Siddhant announces proudly that he now has an Indian passport with MALE written on it. This is his first passport. He explains, 'I first made an affidavit that I changed my gender and have become Siddhant More. My doctor had given me a certificate after my surgery stating that I could be considered as ‘male’. I attached newspaper clippings regarding my name change, and submitted the documentation at the passport office. I got my passport after five months. My Election Card, Adhaar Card and Pan Card are all MALE too. I just can't change my education certificates where my name is the female birth name. That's irreversible.’

Siddhant says, ‘Luckily, I changed my official documents during the time of the path-breaking 2014 NALSA judgement by India’s Supreme Court which gave Indians the right to choose their gender without doing sex reassignment surgery. Transgenders were given recognition in government forms and an option for ‘Transgender’ was added to ‘Male’ and ‘Female’. The current proposed Transgender Rights Bill of 2016 however takes away a transperson’s right to self-determination of gender identity. According to the bill, a transgender is someone who is neither wholly female nor wholly male, or a combination of male or female, or neither male nor female. How could they get the basic definition of ‘transgender’ so wrong? Also, a team of doctors and professionals will decide who qualifies as ‘transgender’. Hopefully this bill will be amended.’

Transmen in policy-making

Siddhant says, ‘Whenever laws and bills are passed regarding transgender rights, transmen are almost never called to the discussion table. Not once, have I been called, nor am I aware of other transmen who've been invited to sit with policy-makers. It's as if the word 'transgender' in the Indian context is exclusively reserved to hijras and transgender women. 

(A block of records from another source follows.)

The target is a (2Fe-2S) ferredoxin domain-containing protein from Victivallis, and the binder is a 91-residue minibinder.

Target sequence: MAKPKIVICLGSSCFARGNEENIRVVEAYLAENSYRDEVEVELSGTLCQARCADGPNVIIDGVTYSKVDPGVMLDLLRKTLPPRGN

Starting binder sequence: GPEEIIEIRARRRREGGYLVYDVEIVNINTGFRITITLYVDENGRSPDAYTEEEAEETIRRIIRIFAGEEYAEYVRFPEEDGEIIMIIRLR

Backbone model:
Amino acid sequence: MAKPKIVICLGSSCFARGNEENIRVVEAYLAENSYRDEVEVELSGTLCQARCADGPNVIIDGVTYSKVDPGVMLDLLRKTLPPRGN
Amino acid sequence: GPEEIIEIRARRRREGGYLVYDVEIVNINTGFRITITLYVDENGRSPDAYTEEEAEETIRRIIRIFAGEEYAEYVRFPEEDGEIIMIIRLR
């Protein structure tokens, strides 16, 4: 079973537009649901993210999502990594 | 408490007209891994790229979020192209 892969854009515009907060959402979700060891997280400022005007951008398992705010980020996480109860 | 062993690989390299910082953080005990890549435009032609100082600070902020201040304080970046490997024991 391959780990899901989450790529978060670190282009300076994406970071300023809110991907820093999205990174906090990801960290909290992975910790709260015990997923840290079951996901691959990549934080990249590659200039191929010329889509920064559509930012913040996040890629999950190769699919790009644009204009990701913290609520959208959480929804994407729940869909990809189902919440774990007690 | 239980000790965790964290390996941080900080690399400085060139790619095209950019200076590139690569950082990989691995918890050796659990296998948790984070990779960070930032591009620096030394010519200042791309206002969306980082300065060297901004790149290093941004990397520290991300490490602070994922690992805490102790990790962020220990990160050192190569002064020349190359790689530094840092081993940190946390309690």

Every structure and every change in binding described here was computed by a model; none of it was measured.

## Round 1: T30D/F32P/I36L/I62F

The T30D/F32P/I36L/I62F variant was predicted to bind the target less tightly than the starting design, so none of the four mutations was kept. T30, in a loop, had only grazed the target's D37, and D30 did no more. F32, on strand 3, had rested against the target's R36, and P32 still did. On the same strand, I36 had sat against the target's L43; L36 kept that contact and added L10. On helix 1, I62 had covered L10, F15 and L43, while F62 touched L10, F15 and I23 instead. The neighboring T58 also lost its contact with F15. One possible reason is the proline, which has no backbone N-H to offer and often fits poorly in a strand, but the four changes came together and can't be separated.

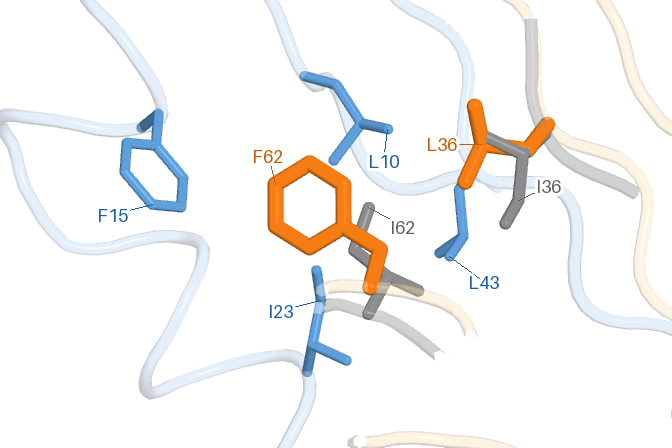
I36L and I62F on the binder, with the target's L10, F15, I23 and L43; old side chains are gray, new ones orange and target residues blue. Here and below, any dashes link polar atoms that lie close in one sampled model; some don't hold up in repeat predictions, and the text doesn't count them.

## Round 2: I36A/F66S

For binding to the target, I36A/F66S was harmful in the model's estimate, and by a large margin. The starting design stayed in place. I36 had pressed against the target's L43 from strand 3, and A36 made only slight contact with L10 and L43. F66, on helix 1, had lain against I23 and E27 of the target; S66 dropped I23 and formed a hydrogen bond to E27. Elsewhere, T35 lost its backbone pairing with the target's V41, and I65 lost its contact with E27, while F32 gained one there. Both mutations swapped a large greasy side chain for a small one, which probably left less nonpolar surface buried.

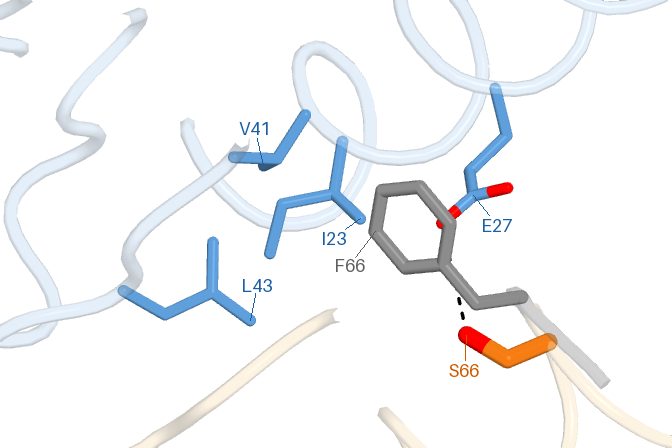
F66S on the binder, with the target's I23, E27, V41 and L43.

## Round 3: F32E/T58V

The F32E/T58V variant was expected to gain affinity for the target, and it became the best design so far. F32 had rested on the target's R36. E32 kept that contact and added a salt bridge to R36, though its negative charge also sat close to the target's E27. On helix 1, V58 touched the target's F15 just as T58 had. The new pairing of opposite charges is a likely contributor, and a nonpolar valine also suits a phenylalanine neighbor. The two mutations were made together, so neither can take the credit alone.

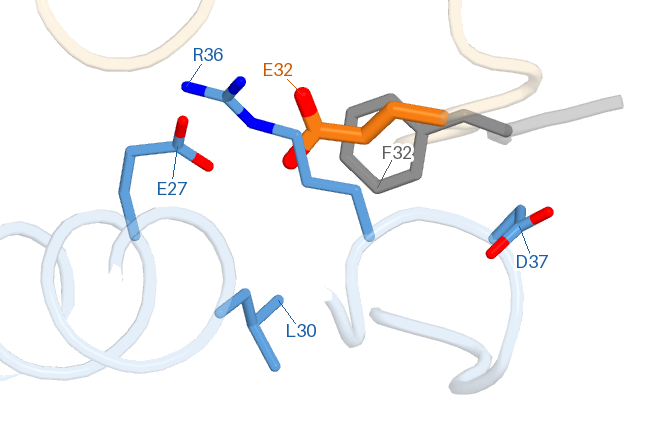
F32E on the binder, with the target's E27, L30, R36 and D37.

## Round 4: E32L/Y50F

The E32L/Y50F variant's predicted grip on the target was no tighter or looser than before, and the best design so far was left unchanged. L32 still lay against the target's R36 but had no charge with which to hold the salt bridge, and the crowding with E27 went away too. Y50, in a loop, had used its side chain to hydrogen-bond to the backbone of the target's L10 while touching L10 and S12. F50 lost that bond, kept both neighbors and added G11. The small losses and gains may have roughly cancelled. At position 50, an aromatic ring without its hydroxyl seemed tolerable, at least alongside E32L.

This isn’t all. I've been intimidated at transgender consultation meetings where hijras (trans women) have said I had no right to be there since my official documents state 'Male' and not 'Transgender'. They assume I’m ashamed of the 'transgender' label and wish to disappear into the male species. Transwomen who can easily pass for females aren’t spared either, and are considered traitors. So what can I, a transman expect? Sometimes I feel I am in ‘No Man's Land’.

It appears like the Indian transman has much distance to cover when it comes to achieving personal happiness, safety and financial security. Siddhant was born into a privileged family in cosmopolitan Mumbai but can all of India's transmen claim the same?

Will this society allow for them to blossom and realize what they were meant to be? Or will they forever be considered transgressors who left behind their female bodies in a rejection of the CIS hetero-patriarchy?